> [Work required]: Each line below that includes the word "Amino" is to be reported.

[Stored data]
____________

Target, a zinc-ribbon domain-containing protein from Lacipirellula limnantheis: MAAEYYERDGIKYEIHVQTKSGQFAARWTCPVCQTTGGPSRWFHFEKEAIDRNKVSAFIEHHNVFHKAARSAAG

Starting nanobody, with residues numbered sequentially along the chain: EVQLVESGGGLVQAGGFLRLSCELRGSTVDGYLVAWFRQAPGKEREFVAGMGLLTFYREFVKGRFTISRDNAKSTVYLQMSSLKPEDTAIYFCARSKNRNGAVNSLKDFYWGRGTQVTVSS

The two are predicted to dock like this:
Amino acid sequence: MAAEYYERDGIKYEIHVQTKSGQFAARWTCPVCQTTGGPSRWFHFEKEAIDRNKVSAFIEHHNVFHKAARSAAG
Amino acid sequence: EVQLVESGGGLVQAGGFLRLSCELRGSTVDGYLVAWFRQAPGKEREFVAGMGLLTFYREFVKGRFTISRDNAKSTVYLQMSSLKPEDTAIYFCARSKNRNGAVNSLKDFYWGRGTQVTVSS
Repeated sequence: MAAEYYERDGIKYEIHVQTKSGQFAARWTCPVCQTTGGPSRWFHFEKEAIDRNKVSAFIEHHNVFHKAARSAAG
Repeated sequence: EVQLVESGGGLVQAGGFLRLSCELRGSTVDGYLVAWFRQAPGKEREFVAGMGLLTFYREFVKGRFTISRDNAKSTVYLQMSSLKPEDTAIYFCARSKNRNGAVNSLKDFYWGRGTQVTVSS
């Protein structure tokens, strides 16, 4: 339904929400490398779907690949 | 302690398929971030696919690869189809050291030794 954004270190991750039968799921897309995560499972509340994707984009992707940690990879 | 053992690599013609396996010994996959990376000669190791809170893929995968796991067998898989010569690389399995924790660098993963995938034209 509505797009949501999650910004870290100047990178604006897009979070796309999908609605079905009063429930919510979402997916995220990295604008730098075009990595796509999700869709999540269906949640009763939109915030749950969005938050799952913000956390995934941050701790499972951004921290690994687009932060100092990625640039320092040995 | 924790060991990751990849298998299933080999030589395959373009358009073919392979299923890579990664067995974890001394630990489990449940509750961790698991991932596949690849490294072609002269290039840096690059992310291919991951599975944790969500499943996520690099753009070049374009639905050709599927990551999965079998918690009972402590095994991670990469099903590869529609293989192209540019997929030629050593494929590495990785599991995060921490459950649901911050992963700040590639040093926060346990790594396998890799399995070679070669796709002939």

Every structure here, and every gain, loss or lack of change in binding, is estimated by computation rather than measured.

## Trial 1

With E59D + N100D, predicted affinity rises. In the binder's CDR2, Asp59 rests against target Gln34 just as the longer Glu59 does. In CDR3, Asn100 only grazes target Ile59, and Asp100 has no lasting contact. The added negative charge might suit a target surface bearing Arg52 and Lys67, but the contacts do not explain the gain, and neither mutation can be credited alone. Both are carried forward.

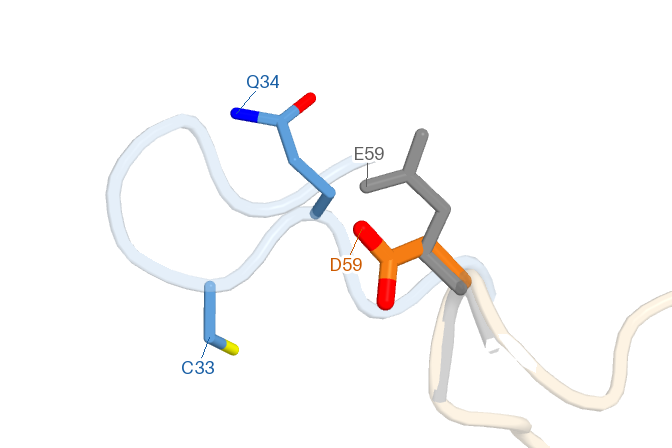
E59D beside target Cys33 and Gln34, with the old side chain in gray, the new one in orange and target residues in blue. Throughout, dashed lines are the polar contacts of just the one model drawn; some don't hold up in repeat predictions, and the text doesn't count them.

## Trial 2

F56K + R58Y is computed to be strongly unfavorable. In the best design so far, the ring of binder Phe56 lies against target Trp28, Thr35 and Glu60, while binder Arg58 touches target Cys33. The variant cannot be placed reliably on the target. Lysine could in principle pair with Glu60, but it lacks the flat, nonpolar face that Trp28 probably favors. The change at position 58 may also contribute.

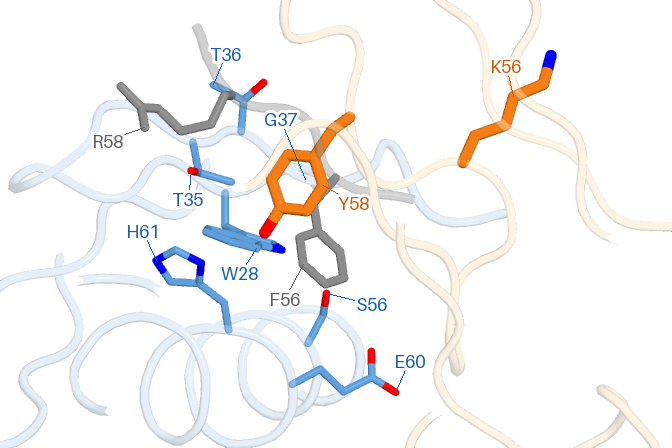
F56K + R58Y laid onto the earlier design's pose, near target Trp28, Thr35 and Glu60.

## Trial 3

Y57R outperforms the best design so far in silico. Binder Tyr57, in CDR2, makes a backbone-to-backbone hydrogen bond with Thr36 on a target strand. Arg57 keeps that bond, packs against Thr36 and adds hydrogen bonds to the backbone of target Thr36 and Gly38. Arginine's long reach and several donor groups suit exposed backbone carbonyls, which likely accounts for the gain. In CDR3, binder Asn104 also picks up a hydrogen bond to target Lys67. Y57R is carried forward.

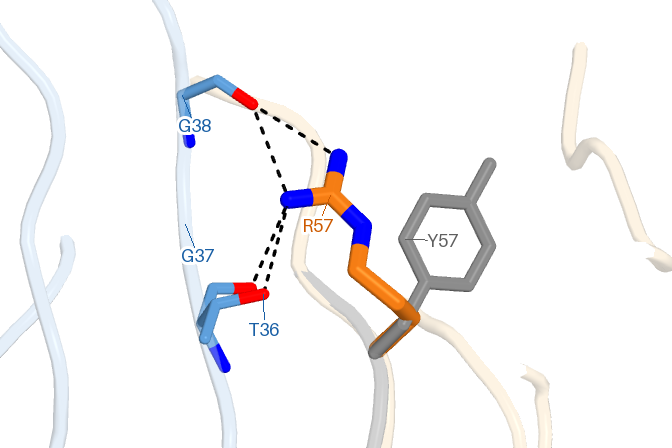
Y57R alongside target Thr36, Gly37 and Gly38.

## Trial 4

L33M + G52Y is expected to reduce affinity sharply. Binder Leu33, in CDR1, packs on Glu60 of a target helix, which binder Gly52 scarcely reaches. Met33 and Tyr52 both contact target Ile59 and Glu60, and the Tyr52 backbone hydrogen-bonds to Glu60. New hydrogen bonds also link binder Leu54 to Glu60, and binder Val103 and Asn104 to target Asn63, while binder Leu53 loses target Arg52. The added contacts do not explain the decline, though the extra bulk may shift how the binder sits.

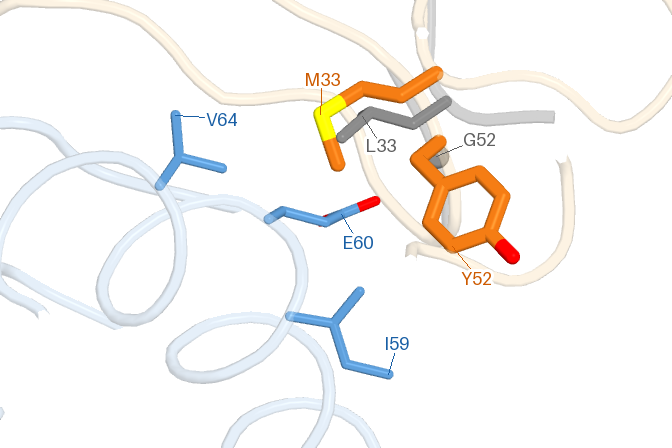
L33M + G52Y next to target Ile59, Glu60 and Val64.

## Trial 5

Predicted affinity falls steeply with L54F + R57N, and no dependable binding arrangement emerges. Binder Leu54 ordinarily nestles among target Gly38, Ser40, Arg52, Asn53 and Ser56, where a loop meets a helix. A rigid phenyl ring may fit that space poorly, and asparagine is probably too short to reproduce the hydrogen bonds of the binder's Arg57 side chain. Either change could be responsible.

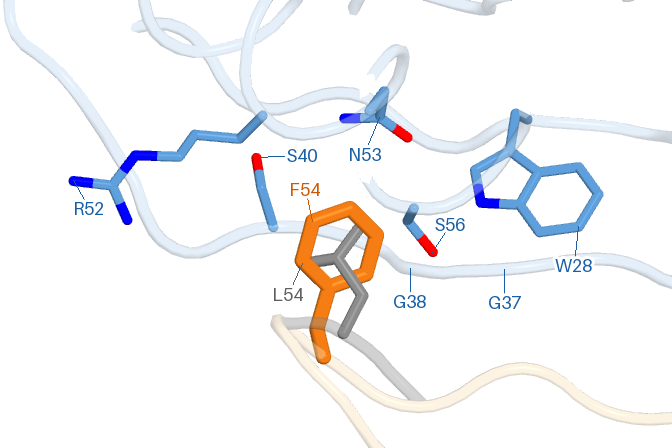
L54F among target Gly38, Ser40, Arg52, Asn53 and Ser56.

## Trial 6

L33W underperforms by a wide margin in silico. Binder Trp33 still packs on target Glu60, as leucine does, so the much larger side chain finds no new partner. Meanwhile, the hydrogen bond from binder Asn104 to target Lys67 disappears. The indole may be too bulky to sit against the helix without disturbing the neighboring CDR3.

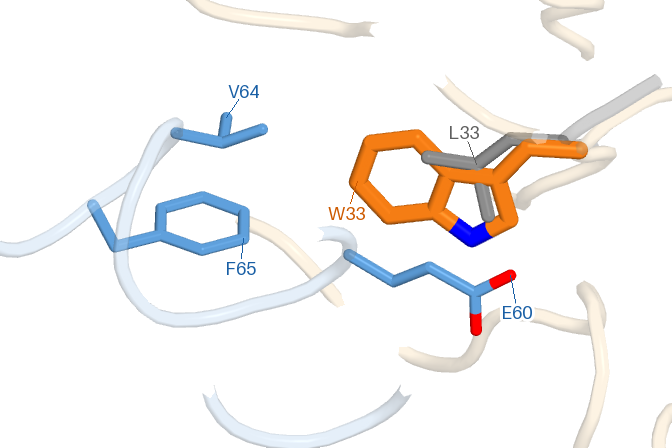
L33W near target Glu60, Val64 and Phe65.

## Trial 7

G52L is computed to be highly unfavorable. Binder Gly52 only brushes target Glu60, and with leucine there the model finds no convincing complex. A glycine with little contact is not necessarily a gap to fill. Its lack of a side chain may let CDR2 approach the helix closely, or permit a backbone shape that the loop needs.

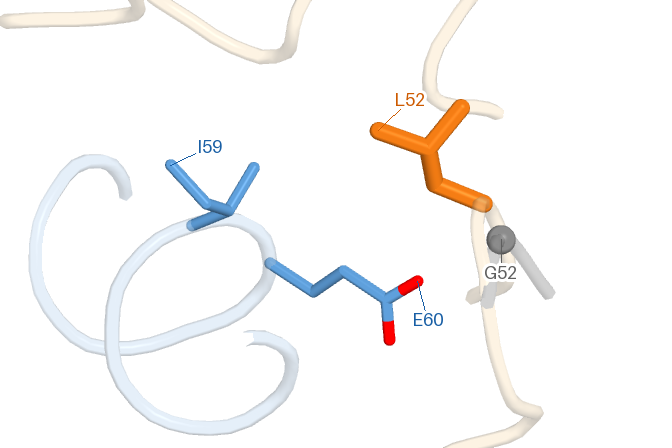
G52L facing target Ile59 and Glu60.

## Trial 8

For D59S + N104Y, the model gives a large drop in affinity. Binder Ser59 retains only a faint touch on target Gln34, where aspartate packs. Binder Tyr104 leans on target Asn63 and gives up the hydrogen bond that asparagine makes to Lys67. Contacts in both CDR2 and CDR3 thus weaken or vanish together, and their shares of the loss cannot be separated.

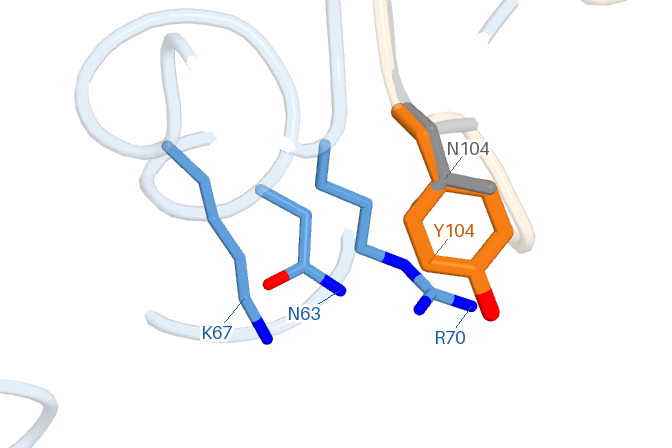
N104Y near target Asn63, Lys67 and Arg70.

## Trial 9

____________

> [Output for this task]:
Amino acid sequence: MAAEYYERDGIKYEIHVQTKSGQFAARWTCPVCQTTGGPSRWFHFEKEAIDRNKVSAFIEHHNVFHKAARSAAG
Amino acid sequence: EVQLVESGGGLVQAGGFLRLSCELRGSTVDGYLVAWFRQAPGKEREFVAGMGLLTFYREFVKGRFTISRDNAKSTVYLQMSSLKPEDTAIYFCARSKNRNGAVNSLKDFYWGRGTQVTVSS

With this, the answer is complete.